Dr. Nada Basir is a strategy professor at the Conrad Business, Entrepreneurship and Technology Centre at the University of Waterloo. She holds a PhD in Strategic Management, and an M.Sc and B.Sc in Molecular Biotechnology. Prior to her doctoral studies, Dr. Basir worked in the pharmaceutical industry in marketing and business development. For her doctoral research, she was interested in studying the innovation process and patent strategies in large organizations. As she was developing her doctoral proposal, the Arab Spring broke out and she became heavily involved in building a non-profit organization to deal with the Libyan crisis. This became especially challenging as civil society in Libya had been completely suppressed prior to the regime. Dr. Basir found herself fascinated with how civil institutions were being built from scratch at such an incredible rate in post-Gadaffi Libya. She re-focused her doctoral research to understanding how institutional innovation happens, especially in volatile regions. Her current research looks at the role of institutions in the innovation process, and how innovation affects institutions. She teaches Social Entrepreneurship at the Undergraduate and Graduate level.
Anwar Abas is the Director of Outreach and Partnerships for SalamaTech at the SecDev Foundation.

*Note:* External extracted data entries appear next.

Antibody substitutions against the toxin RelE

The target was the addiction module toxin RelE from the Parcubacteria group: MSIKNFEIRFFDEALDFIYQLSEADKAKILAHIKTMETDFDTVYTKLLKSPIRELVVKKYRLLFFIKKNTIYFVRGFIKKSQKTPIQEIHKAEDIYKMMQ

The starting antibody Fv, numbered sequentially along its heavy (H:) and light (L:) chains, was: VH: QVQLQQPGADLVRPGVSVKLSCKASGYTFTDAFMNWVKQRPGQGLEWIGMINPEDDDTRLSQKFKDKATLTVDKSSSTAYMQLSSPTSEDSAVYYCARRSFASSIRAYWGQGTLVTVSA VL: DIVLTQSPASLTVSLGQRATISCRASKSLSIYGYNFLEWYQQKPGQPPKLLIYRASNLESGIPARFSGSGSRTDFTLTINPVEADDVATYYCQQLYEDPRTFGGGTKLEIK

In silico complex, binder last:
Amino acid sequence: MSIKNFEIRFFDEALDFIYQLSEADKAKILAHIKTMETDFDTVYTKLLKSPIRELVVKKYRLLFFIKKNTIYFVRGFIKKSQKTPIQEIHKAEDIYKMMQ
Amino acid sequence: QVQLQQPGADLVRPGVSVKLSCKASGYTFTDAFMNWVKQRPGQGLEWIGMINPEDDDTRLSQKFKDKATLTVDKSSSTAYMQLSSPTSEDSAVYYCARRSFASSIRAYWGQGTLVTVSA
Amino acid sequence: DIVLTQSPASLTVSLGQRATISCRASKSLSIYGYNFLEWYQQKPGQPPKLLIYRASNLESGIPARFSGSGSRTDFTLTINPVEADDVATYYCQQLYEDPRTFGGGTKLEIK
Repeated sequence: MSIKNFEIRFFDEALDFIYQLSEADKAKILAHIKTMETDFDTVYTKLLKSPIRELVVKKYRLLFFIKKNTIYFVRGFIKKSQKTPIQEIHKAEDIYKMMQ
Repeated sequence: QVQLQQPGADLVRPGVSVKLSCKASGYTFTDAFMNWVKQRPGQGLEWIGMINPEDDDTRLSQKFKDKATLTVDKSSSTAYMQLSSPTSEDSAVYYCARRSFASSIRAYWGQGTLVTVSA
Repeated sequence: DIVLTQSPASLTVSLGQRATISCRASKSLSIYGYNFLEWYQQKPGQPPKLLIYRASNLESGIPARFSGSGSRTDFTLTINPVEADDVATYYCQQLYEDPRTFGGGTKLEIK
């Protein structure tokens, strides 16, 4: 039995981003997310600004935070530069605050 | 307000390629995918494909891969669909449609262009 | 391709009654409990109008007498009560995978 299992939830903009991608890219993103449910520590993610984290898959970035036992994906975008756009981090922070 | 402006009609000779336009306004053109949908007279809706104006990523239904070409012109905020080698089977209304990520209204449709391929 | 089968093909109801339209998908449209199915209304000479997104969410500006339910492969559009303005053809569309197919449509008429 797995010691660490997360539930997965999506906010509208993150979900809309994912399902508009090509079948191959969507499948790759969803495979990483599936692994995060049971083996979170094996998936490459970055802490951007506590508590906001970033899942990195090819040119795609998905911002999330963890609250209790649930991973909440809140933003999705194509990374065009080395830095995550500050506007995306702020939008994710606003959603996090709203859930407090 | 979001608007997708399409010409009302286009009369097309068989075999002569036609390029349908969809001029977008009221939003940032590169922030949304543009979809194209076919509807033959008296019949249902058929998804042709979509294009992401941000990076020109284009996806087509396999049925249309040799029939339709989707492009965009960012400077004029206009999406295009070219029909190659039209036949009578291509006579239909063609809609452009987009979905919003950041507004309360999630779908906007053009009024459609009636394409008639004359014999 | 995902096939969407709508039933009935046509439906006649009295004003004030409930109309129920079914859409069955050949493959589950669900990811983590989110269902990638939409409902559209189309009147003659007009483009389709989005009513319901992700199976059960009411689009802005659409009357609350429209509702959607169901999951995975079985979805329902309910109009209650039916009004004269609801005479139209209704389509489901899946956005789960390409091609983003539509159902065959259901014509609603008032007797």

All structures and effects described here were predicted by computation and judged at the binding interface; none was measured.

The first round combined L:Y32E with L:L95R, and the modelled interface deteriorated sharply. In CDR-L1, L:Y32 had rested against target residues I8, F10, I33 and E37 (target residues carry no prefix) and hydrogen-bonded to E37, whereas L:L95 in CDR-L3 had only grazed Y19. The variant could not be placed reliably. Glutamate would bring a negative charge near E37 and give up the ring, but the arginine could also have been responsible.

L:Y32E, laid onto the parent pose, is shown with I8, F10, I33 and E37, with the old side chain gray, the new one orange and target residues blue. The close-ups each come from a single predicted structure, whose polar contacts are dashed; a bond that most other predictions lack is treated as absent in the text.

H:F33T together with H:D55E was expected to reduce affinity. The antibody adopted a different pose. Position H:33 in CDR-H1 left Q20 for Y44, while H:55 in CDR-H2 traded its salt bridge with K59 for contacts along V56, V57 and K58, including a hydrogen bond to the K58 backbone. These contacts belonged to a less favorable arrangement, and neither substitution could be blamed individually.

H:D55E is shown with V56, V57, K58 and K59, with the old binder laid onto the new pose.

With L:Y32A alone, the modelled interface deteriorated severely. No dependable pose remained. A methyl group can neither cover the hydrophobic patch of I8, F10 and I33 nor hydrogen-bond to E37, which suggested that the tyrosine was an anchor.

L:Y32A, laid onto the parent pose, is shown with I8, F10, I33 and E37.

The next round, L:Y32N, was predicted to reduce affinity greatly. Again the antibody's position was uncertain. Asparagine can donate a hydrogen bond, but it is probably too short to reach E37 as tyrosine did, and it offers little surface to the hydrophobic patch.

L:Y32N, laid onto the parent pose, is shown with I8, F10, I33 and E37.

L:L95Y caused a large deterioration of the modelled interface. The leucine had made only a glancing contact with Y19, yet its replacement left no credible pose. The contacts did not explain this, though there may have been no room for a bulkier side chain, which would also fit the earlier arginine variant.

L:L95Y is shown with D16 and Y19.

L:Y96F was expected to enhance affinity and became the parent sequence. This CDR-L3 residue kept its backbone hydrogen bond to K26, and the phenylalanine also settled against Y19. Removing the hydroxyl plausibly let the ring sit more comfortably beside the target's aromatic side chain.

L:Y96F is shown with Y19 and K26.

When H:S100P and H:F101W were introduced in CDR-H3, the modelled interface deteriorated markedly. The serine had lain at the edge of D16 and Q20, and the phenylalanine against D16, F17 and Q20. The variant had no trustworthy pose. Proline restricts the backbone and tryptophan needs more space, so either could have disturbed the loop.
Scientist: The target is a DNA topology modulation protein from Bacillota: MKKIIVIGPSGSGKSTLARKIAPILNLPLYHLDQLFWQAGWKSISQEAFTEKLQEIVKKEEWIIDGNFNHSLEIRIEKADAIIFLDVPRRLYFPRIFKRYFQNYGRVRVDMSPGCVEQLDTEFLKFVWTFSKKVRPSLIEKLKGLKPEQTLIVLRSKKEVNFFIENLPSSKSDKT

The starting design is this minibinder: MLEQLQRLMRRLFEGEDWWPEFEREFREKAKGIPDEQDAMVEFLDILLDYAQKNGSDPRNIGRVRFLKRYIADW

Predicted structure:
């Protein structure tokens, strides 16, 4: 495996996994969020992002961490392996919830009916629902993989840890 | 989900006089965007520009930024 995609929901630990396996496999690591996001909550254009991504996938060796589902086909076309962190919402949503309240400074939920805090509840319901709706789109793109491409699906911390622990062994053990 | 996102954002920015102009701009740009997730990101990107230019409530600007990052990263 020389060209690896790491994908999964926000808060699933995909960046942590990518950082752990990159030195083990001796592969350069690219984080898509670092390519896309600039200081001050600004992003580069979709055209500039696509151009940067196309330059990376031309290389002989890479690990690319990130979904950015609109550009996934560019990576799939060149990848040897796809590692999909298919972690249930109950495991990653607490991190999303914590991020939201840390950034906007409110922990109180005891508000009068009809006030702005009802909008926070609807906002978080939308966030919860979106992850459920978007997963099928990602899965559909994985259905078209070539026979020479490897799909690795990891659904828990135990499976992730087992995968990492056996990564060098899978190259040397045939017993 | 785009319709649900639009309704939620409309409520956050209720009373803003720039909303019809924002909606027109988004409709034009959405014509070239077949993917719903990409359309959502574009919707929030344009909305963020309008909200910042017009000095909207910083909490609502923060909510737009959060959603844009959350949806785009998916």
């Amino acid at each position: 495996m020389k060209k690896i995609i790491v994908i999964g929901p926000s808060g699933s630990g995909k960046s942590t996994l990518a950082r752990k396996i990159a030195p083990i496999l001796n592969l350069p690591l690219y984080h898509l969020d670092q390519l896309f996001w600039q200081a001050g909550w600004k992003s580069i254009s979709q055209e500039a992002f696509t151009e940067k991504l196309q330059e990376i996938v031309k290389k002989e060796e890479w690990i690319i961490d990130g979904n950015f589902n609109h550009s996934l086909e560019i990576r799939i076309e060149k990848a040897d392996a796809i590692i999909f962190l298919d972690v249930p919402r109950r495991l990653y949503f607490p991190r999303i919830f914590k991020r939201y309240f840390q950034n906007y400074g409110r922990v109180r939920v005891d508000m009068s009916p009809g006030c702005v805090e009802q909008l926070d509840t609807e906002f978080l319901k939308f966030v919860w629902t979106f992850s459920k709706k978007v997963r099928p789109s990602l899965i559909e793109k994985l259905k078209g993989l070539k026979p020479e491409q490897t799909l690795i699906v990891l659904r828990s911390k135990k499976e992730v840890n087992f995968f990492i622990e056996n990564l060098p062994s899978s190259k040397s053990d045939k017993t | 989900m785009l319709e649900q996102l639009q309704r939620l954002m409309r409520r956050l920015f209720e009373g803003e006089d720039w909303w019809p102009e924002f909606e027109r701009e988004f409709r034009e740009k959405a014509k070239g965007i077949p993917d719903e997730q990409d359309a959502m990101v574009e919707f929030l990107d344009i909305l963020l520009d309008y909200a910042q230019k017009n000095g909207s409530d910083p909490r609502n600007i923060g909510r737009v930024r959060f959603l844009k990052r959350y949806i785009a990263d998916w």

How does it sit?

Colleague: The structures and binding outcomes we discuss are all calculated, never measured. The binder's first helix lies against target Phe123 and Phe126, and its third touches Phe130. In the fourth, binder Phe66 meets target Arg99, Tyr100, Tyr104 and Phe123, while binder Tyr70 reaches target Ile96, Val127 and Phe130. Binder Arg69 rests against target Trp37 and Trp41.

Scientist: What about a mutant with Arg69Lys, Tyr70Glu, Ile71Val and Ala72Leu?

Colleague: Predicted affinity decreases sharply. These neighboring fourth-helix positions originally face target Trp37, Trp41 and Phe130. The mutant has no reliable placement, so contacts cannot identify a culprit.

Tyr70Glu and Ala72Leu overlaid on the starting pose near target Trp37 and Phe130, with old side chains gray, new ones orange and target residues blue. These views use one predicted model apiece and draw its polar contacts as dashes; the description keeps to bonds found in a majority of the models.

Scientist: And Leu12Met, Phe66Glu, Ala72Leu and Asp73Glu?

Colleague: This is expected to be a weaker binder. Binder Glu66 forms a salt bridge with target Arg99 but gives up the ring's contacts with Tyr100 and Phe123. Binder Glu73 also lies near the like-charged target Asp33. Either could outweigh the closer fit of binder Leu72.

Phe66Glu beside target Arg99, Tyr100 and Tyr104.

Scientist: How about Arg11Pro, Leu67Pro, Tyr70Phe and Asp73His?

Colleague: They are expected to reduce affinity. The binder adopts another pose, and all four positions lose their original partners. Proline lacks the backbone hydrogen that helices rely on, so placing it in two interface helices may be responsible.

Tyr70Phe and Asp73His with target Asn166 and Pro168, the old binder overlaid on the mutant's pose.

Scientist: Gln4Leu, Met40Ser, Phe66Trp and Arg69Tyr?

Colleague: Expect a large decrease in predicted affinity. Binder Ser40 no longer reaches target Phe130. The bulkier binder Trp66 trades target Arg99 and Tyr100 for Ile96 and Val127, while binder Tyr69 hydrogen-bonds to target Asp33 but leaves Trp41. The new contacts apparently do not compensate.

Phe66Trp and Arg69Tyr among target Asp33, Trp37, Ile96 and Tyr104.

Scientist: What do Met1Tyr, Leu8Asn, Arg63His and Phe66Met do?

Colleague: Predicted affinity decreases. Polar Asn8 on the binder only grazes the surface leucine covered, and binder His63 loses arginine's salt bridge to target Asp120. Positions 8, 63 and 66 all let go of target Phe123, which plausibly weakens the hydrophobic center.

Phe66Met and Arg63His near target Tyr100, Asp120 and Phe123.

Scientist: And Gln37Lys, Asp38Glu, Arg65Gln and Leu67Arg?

Working for 12 years in the Syrian development sector, Anwar’s focus has been on empowering marginalized people. He brings a passion and faith to his work, and in turn, finds this experience fulfilling. In working with The Foundation, Anwar supports people to have their voice heard and access information that enables them to be in charge of their own lives.
As the CEO of SOS Children’s Villages Syria, Anwar introduced a widely acclaimed family-strengthening program to prevent child abandonment in at risk communities in Syria. Anwar has also worked for the British Council in Syria and the International Labour Organization. Anwar has lived and worked in Europe, Asia and North America.